Show every line of the data below that includes the word "also".

--- AVAILABLE DATA Enclosed Below ---

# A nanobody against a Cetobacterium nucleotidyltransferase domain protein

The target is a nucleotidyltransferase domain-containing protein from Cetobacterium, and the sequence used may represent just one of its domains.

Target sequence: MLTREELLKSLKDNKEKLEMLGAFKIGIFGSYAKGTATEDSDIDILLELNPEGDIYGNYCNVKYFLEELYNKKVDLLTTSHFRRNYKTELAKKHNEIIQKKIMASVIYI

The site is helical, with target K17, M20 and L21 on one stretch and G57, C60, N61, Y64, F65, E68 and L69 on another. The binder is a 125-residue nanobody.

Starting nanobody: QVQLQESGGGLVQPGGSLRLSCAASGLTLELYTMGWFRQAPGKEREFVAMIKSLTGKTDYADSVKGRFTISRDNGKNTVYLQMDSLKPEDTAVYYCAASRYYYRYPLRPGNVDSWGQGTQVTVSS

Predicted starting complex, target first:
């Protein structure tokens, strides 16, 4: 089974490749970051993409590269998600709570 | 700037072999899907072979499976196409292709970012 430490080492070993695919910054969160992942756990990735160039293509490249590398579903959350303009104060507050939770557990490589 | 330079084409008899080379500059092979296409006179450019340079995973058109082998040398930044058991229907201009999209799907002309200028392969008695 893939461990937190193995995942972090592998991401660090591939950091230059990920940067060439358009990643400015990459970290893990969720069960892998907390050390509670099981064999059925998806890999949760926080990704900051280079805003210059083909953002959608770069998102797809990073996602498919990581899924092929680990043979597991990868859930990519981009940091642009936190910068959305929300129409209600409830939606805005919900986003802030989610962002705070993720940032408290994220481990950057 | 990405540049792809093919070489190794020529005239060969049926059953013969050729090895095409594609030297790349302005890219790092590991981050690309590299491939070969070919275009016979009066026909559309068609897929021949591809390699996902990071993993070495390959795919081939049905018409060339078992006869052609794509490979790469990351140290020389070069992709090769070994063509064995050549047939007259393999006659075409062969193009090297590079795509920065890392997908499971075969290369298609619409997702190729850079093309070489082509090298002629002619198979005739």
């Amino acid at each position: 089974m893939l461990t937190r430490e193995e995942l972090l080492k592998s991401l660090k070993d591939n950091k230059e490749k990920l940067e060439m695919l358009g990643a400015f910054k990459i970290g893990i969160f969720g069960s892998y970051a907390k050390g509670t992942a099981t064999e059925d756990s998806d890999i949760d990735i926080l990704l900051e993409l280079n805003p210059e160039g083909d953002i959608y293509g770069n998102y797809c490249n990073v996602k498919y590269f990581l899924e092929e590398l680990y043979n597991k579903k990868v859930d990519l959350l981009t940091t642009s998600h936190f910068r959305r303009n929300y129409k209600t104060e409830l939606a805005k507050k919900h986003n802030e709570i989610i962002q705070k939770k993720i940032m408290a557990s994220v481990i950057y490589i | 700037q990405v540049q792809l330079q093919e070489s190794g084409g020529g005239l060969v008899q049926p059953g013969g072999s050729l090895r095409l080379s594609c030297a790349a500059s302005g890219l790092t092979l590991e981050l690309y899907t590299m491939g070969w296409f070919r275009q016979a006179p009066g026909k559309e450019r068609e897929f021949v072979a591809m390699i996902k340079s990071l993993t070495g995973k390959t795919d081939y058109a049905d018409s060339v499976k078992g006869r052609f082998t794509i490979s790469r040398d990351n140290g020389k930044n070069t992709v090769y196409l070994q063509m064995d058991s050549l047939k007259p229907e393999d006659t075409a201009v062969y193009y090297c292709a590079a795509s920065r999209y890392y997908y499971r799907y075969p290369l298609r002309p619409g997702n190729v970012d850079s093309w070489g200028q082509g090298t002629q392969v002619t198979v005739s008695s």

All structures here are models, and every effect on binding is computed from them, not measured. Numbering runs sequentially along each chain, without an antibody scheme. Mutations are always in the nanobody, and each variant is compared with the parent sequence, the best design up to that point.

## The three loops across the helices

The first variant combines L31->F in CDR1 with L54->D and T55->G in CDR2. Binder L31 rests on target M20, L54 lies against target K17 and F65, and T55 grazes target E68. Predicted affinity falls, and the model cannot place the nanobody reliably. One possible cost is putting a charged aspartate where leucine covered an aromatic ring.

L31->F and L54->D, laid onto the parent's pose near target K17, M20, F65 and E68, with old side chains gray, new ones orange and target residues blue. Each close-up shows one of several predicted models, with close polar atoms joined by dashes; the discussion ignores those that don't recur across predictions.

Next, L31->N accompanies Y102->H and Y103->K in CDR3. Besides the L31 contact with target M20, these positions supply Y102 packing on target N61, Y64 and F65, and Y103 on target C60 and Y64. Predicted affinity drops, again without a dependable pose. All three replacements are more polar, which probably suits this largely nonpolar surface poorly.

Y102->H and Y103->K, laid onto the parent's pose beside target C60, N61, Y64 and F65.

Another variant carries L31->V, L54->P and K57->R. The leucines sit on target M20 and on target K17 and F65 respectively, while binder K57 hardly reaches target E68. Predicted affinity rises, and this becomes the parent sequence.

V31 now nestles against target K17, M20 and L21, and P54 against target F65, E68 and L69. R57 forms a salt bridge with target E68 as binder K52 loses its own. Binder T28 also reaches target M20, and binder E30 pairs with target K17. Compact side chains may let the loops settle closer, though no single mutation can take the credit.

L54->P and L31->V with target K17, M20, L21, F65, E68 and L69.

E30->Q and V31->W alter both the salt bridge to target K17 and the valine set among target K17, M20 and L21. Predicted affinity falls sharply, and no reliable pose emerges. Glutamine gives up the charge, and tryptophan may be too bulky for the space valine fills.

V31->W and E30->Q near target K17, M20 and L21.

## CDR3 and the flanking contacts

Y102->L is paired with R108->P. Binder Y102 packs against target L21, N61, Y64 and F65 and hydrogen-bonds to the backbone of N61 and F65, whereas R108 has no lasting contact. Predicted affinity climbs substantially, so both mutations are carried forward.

--- End of Enclosed AVAILABLE DATA ---
--- AVAILABLE DATA Enclosed Below ---

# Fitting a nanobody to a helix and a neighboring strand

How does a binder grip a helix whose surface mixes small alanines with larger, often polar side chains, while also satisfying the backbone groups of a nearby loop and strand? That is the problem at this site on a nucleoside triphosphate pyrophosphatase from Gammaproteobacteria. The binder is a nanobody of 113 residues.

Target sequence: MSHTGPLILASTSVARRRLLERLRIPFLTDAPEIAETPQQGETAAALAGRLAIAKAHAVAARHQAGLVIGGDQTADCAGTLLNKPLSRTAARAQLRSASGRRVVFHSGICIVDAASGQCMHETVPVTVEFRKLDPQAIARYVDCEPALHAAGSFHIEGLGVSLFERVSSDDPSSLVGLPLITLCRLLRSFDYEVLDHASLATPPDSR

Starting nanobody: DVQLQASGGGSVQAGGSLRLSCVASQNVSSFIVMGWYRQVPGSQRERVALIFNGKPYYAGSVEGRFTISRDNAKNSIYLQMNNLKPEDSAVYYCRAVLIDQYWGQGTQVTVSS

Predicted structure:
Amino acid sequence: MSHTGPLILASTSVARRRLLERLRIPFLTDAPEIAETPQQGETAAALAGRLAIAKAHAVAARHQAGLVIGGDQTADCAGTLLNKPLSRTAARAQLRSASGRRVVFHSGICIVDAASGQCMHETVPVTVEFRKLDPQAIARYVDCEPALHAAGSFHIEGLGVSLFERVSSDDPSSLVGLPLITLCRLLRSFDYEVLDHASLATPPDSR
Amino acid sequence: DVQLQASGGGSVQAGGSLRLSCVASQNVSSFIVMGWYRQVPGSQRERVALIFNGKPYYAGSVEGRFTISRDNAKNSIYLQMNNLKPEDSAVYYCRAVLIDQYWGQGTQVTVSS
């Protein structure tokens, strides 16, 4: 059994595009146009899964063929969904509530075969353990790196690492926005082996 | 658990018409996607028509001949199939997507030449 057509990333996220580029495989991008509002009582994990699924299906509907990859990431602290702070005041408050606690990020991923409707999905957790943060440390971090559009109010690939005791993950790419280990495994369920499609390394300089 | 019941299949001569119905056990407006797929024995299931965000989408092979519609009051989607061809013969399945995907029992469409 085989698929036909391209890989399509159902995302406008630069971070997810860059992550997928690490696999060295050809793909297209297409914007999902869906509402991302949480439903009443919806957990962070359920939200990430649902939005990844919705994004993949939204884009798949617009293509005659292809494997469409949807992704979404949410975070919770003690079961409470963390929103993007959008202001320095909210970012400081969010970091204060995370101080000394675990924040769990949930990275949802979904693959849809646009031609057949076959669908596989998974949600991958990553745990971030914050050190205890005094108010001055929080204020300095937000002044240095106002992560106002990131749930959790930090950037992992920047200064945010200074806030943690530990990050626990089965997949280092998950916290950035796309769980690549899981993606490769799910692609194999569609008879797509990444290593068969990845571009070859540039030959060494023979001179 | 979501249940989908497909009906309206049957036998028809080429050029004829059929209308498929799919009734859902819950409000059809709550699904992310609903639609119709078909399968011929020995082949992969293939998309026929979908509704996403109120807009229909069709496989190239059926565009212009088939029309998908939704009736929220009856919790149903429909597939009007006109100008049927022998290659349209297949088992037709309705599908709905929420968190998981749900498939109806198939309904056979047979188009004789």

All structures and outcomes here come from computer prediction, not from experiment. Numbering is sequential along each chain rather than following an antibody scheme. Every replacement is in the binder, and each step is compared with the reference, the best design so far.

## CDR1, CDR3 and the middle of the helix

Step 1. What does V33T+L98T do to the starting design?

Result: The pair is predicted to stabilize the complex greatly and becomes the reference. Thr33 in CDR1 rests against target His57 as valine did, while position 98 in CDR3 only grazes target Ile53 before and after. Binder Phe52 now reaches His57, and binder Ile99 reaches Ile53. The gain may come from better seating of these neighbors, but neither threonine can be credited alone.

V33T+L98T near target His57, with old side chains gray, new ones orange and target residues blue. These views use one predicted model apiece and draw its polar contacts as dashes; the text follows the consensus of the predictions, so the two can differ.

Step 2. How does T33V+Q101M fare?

--- End of Enclosed AVAILABLE DATA ---
--- AVAILABLE DATA Enclosed Below ---

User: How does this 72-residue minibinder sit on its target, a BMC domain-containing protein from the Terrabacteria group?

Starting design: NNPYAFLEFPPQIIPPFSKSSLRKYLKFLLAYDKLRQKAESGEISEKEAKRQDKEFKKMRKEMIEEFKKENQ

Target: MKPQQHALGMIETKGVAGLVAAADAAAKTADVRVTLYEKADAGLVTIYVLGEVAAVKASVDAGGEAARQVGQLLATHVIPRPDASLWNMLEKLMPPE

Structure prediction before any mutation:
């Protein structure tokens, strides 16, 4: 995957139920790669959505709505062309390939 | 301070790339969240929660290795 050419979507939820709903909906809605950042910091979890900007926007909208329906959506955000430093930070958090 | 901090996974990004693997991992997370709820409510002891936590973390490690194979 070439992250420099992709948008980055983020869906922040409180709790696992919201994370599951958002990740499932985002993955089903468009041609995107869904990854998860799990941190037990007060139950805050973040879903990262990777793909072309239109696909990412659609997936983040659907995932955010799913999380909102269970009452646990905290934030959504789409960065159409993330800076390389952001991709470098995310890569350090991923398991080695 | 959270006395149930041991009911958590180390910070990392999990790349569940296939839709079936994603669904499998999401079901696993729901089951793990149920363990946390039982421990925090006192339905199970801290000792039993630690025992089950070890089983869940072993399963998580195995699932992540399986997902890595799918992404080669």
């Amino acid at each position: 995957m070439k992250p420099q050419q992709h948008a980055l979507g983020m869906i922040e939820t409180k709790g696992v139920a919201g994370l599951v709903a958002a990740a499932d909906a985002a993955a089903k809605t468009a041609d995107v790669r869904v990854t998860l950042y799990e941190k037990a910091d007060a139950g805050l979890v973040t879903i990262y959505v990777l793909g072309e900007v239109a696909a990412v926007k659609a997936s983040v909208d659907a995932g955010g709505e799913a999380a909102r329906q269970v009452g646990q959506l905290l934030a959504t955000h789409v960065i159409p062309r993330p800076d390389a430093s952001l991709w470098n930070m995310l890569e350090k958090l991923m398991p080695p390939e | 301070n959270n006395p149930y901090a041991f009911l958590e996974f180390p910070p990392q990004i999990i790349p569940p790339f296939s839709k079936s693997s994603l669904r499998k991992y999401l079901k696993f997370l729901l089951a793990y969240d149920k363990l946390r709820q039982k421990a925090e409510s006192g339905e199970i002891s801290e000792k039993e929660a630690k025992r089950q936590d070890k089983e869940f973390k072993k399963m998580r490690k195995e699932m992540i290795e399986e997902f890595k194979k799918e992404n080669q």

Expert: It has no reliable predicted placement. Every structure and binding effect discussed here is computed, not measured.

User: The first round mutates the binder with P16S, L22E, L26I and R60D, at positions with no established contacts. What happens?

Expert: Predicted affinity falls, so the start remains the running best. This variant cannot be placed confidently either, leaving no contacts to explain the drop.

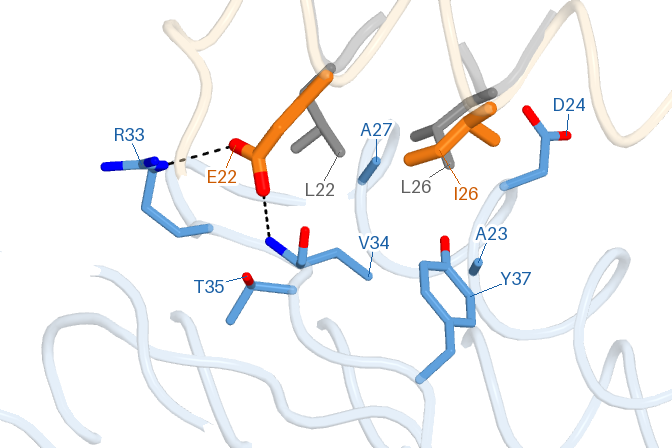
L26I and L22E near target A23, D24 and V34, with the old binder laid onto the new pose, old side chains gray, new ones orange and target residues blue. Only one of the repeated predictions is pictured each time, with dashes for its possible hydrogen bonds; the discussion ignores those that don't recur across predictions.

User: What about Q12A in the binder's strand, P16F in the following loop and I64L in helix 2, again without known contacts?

--- End of Enclosed AVAILABLE DATA ---

[WRITTEN REPLY]
V31 now nestles against target K17, M20 and L21, and P54 against target F65, E68 and L69. R57 forms a salt bridge with target E68 as binder K52 loses its own. Binder T28 also reaches target M20, and binder E30 pairs with target K17. Compact side chains may let the loops settle closer, though no single mutation can take the credit.
How does a binder grip a helix whose surface mixes small alanines with larger, often polar side chains, while also satisfying the backbone groups of a nearby loop and strand? That is the problem at this site on a nucleoside triphosphate pyrophosphatase from Gammaproteobacteria. The binder is a nanobody of 113 residues.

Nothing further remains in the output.